Down the line, in Odisha, BJP have lost the ground. Their big mistake was taking BJD as a casual partner. In politics, nothing is casual, no one is a friend and no one is an enemy. Their mismanagement and failure in negotiating with BJD costed them the worst in this election. With some 6 odd seats (from 32 in 2004), in the Bidhan Sabha and zero in the Lok Sabha, how do they dream of ruling that state? Their other blunder was communaliztion of Kandhamal. Interestingly, they won 2 out of 3 assembly segments there, but lost all over the state. Not only that, the impact of Kandhamal was heard in southern states like Kerla and Tamil Nadu, north-eastern states like Manipur, Sikkim, Assam and others.
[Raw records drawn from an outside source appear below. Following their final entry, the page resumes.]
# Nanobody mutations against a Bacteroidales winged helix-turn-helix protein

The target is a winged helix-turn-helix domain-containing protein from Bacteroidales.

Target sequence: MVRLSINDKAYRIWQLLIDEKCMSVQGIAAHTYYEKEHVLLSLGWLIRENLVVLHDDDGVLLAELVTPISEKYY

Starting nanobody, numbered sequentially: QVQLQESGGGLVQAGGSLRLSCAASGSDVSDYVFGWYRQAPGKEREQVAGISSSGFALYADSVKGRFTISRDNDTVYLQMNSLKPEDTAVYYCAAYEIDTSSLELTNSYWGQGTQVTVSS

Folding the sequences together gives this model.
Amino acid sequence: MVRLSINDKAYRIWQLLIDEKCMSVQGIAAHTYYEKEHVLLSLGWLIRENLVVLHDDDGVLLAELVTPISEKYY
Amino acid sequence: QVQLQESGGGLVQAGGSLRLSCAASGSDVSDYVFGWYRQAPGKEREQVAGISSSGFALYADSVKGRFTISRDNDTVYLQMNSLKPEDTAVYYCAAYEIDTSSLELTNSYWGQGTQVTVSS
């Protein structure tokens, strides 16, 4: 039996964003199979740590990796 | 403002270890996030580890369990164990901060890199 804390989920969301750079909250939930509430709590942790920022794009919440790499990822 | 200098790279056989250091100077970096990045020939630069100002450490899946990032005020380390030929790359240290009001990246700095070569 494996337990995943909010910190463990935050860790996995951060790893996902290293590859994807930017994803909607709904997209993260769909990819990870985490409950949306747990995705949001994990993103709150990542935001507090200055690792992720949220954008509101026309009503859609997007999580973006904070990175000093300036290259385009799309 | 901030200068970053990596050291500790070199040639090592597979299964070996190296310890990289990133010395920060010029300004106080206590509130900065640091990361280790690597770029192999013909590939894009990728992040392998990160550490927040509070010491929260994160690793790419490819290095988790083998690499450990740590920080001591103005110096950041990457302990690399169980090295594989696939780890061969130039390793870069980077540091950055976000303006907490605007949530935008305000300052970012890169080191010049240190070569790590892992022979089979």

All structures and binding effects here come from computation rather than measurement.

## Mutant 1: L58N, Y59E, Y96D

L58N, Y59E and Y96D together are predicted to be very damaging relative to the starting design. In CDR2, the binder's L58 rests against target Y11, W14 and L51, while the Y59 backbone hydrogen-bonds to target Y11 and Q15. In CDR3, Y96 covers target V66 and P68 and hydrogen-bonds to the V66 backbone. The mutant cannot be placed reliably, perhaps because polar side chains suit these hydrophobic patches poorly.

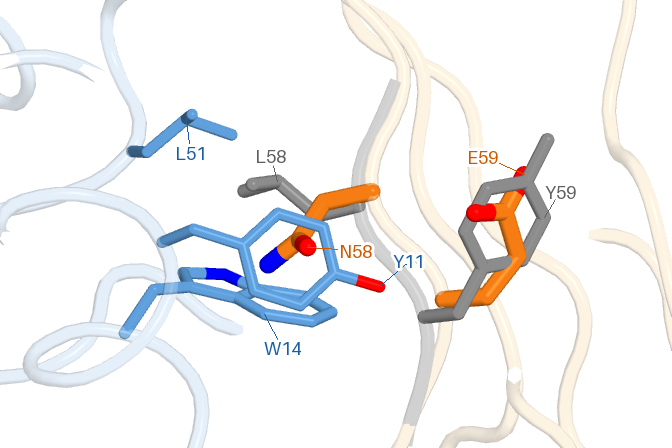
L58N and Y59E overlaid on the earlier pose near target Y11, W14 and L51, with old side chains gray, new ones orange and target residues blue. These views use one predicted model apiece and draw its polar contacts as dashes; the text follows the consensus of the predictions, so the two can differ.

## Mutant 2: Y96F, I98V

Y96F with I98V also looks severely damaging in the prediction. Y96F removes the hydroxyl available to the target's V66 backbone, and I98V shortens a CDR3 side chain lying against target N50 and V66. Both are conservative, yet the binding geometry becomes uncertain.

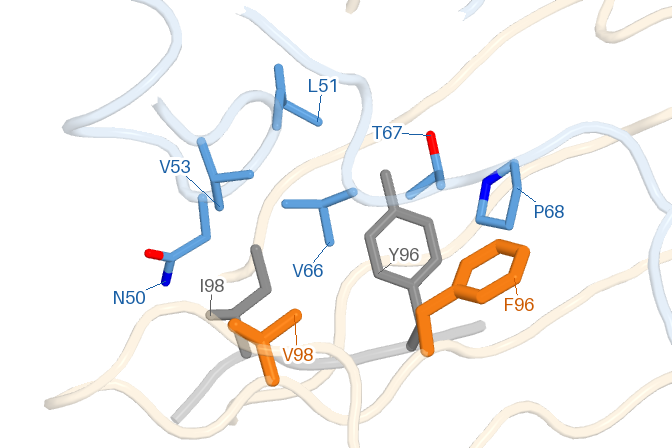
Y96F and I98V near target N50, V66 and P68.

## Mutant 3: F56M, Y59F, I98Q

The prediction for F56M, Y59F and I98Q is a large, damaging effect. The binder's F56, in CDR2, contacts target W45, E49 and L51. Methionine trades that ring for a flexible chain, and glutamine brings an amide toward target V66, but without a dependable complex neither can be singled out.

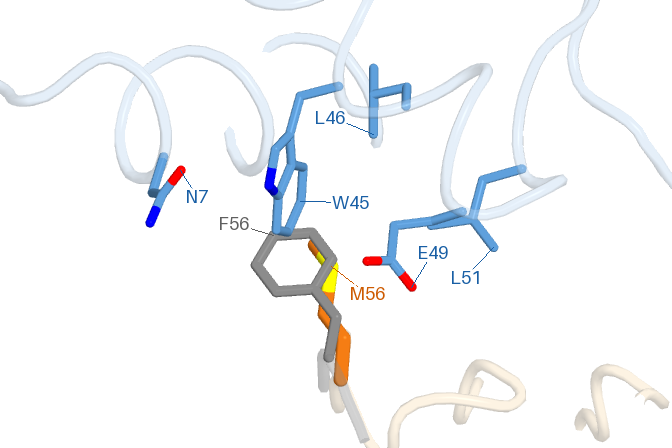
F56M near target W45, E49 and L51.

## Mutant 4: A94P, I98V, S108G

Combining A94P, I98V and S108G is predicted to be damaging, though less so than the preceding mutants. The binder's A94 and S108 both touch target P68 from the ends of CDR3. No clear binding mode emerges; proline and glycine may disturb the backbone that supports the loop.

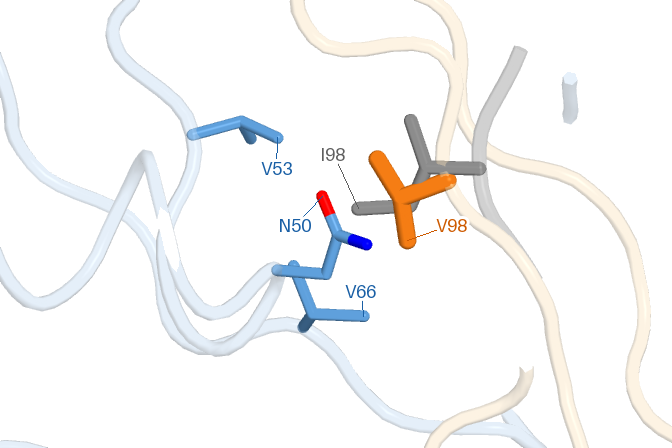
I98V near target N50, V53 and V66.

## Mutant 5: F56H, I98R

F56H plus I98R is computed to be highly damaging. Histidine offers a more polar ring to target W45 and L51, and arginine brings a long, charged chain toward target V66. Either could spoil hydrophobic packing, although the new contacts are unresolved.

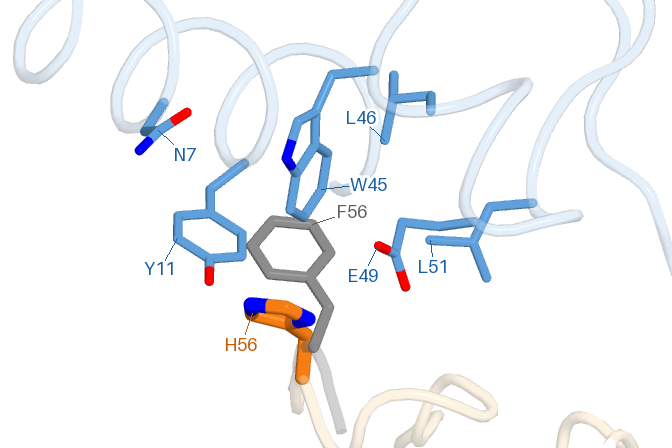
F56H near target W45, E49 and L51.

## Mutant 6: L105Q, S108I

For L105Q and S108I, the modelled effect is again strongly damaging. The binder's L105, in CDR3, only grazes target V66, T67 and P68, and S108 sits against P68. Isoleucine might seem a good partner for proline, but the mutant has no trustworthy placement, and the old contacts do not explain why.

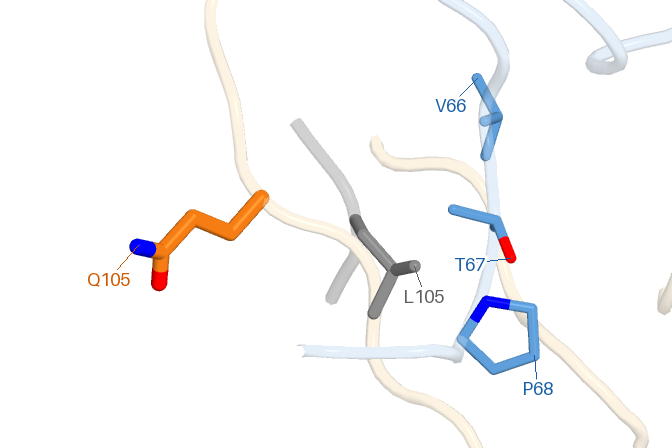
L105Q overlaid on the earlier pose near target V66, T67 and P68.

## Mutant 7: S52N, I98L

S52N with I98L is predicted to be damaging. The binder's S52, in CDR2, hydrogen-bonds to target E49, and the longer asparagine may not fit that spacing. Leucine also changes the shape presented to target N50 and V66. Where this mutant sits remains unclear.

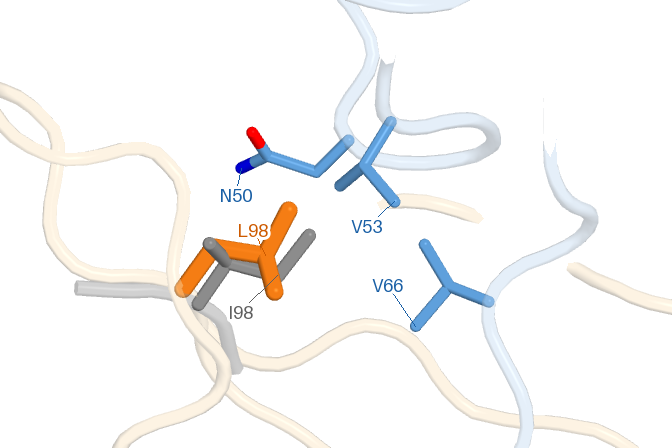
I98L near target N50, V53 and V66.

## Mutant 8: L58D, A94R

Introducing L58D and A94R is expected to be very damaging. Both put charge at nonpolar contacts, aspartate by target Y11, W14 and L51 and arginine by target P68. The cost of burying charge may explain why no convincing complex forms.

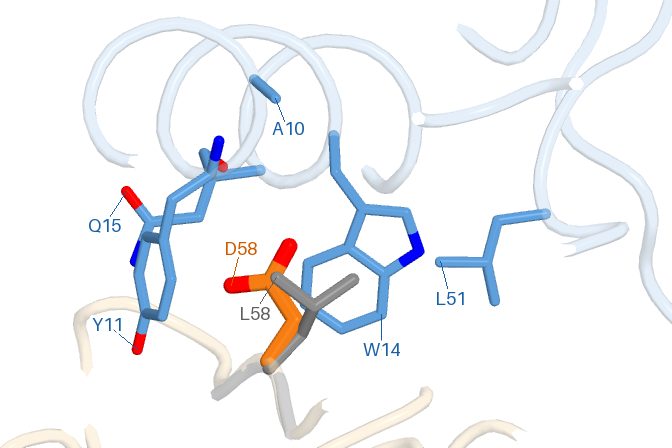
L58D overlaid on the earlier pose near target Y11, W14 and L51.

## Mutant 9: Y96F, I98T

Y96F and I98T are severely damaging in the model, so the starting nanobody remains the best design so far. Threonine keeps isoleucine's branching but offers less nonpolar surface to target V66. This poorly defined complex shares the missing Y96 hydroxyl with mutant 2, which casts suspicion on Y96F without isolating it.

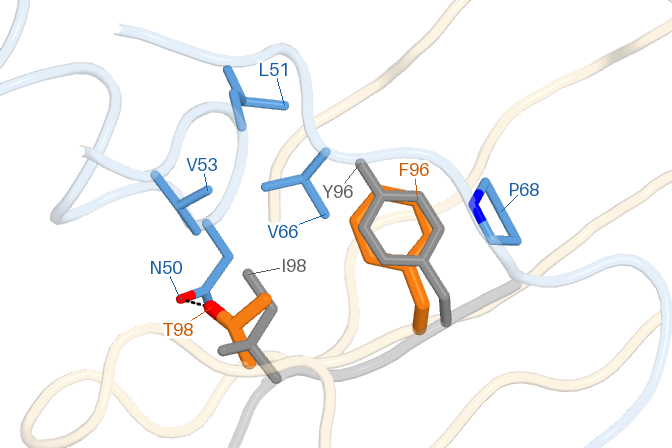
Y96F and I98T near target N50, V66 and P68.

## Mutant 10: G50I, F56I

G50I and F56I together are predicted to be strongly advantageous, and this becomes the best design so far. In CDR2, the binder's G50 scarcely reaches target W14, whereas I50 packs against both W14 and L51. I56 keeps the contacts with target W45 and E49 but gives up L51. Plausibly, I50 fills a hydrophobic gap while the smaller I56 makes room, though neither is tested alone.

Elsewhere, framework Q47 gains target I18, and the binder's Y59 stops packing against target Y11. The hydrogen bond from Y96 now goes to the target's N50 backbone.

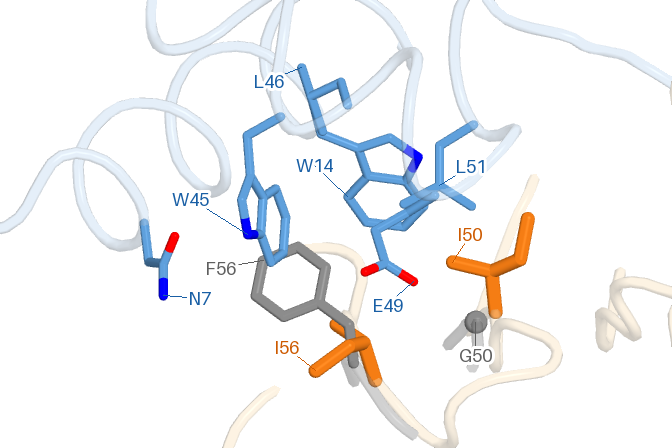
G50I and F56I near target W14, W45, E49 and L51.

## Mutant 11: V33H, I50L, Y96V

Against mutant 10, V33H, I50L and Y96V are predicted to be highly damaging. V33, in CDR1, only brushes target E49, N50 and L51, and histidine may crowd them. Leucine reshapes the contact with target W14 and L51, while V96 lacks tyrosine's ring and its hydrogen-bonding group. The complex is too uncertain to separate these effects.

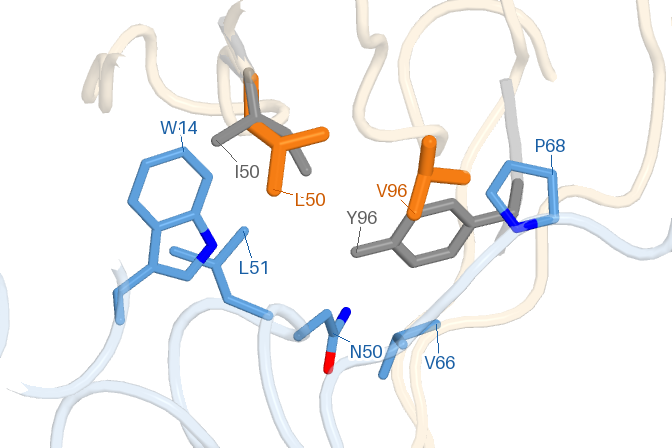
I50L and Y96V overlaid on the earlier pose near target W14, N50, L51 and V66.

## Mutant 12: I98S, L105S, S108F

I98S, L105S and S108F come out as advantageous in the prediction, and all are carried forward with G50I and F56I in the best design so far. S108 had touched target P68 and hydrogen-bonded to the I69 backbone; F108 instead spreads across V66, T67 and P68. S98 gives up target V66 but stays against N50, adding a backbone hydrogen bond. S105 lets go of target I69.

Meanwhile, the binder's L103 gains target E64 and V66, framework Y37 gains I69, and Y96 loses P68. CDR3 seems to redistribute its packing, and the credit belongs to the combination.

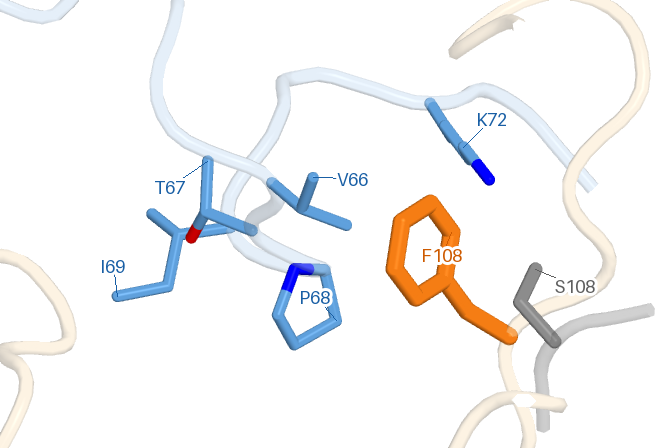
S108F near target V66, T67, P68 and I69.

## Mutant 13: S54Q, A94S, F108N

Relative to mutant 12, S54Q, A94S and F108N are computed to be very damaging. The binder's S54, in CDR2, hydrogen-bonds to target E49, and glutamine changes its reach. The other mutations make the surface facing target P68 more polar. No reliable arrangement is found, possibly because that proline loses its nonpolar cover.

Unless they come out from this mind-set and ideology, I doubt… many prime ministers in waiting will come and go from BJP; will be dropped at the queue.
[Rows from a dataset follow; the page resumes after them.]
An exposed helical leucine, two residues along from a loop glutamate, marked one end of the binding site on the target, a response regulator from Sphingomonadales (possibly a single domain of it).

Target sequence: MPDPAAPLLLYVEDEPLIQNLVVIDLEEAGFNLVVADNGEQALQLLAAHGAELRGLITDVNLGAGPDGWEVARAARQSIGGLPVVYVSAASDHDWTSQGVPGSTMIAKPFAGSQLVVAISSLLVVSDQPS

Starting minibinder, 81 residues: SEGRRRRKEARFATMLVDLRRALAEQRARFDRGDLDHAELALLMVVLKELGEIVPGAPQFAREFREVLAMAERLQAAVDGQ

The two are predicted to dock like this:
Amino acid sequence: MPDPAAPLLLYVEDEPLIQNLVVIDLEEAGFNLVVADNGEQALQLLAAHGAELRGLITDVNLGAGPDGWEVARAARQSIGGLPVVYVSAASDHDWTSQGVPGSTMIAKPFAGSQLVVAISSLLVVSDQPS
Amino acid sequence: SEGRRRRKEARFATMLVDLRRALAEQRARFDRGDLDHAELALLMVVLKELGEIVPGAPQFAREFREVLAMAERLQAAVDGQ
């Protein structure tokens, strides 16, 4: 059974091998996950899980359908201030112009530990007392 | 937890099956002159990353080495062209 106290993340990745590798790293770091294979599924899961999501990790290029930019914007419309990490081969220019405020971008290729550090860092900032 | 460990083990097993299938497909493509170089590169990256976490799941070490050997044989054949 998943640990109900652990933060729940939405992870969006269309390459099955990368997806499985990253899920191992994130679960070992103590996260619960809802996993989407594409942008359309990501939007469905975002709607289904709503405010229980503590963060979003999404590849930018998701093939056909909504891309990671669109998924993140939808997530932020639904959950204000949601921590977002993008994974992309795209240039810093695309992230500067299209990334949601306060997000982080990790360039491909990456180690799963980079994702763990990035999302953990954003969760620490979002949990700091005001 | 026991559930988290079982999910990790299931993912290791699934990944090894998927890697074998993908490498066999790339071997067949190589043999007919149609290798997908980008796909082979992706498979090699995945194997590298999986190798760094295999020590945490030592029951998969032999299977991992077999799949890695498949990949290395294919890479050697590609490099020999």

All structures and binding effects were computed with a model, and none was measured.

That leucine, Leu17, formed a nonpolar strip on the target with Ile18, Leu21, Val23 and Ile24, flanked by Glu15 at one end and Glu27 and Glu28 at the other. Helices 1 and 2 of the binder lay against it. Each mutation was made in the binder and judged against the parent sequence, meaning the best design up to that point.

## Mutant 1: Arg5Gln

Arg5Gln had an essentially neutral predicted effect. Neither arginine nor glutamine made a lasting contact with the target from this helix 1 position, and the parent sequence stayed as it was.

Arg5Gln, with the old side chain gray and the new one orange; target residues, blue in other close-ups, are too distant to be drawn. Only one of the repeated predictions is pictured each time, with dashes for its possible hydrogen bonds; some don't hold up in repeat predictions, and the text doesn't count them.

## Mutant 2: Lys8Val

Further South, BJP did not get a friend in Andhra Pradesh. Chiru’s Praja Rajyam (rule of the subjects) has cerated the spoil for them. The Praja Rajyam not only blocked TDP from the power race, but also blocked BJP from creating a base in south. With two people’s fight, the third person wins; so does the Congress. Further south, every one wanted to become the messiah of Tamil cause in Sri Lanka. Karunanidhi’s certificate to Prabhakaran, Vaiko’s open support, Subramanian Swamy’s comment, Jayalalithaa’s u-turn on Tamil issue made not only furore during the election, but also changed the history and statistics in Tamil Nadu’s election. Congress and DMK got a face save, AIDMK rose from the last time dust bite. But, like every election, this time the incumbency did not have any impact. BJP lost every thing, neither AIDMK nor DMK was with them. Similar drama was seen in Kerla. The left got a massive blow, may be that was the nuclear (bomb) blow.
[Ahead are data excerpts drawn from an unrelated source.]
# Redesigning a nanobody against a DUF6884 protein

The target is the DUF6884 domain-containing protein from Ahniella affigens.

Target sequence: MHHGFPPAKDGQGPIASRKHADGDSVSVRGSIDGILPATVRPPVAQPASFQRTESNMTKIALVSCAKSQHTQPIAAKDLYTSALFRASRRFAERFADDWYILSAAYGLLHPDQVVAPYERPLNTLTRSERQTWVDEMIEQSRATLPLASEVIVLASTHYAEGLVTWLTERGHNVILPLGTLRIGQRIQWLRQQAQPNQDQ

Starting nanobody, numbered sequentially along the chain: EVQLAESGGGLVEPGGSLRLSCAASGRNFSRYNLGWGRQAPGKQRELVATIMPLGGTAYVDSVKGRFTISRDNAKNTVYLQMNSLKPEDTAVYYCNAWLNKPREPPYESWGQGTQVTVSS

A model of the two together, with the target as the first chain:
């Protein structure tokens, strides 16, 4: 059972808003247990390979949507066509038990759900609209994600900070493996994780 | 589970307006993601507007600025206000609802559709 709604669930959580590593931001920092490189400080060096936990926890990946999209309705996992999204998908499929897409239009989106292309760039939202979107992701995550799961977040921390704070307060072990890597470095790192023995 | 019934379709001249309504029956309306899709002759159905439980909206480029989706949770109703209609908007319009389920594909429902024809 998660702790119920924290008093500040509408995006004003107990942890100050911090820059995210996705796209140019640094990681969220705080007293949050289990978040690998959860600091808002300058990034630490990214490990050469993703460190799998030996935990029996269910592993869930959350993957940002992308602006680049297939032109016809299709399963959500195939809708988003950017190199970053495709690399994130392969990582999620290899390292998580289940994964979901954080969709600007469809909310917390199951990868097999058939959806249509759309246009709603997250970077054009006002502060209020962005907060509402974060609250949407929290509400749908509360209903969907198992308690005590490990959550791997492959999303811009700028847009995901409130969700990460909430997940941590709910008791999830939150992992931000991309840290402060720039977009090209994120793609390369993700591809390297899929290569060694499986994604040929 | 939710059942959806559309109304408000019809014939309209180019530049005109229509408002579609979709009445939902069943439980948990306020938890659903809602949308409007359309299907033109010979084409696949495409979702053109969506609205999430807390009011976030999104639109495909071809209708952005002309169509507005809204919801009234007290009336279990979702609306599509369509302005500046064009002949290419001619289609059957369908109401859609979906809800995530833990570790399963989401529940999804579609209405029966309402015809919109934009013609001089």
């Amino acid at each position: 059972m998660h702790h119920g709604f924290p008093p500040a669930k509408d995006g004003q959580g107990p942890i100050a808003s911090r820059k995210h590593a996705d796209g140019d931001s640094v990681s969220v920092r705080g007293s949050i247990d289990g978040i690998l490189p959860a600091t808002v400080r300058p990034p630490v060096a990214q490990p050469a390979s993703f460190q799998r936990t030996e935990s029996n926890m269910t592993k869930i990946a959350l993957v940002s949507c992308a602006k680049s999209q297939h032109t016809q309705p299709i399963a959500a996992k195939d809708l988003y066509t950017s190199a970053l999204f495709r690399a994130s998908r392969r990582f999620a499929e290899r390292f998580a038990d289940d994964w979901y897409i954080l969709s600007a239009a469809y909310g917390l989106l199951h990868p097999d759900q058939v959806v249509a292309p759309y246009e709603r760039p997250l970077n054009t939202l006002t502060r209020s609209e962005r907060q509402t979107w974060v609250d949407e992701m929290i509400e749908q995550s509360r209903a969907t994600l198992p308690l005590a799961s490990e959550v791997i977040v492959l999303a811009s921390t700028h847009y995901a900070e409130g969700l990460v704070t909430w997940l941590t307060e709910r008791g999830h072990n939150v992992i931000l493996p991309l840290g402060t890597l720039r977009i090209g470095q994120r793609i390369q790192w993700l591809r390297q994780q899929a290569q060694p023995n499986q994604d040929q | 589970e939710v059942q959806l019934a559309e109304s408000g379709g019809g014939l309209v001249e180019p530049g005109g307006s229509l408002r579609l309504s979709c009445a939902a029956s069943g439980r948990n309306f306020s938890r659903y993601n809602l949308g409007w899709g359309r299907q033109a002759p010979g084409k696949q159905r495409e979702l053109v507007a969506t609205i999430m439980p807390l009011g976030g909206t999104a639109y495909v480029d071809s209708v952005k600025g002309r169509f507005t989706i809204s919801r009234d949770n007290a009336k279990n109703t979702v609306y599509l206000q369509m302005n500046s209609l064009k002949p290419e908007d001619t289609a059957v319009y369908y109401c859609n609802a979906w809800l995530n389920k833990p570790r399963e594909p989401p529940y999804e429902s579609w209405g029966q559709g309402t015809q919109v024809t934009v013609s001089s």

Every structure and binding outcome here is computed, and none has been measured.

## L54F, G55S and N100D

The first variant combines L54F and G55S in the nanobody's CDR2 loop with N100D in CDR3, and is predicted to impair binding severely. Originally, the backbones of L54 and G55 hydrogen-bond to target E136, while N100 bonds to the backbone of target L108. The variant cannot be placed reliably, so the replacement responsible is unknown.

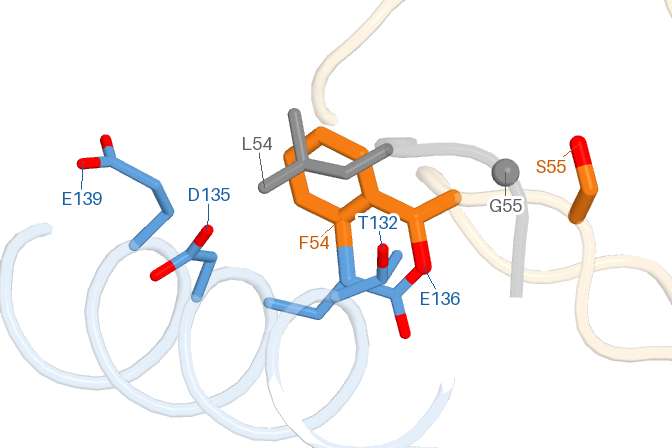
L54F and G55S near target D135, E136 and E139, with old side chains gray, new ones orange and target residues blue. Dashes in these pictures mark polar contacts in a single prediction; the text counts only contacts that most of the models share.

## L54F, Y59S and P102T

The states like Gujurat, Madhya Pradesh, Karnataka, Bihar, Chatisgarh, Jharkhand and some extent in Maharastra the BJP has got a face saving, whereas in Odisha, West Bengal, Andhra Pradesh, Tamil Nadu, Kerla, the entire north-east, and Rajasthan (their one time gad or durg or fort ) it got wiped out. In most of the states, they lost to regional parties, with whom they had seat sharing before. BJPs “media-savy” central leadership did not have proper coordination with the state leadership. Result: complete failure. Like BJP, the lefts also had a miss in both West Bengal and Kerla. No one other than their party caders should be blamed for their poor performances. The ghosts of Singur and Nandigram are not letting them go as before.

And the congress, rose from a nil to 20+ in UP, from no where to power in West Bengal and Kerla, from a miss to hit in Rajasthan and 100% in Mumbai and Delhi. What else? Somewhere they won on their own, some where they won because of their friends, and some where they won because of the in-fights of their rivals. On the other hand, the biggest loser in the tally is the BSP. They fought some 500+ seats all over the country, but managed to get only 20+ seats. With that number also, their leader dreams of becoming the PM of the country. Interestingly, every one in India now is interested in becoming the PM, starting from Sharad Powar to Arjun Singh, Pranab Mukharejee to AK Antony, Mayawati to Mulayam Singh, LK Advani to Narendra Modi, Lalu Prasad to Nitish Kumar and Ram Vilas Paswan to Deva Gauda... every body was in the race. In fact, even Jaspal Bhatti and Shekhar Suman were also Prime Ministerial candidates… 🙂 Hmmm, but, finally Manmohan Singh sworn-in as the PM.

Anyway, the elections are over, the results are out, and swearing in ceremony is over. Many are doing in political terminology “atma-manthans” now. Better luck next time 🙂

Aamjunta, watch it, keep an eye and judge properly next time too.

PS: There are certain terms which form a part of political lingo of India that have been used in this article. The author documents these terms without any offence to the general readers.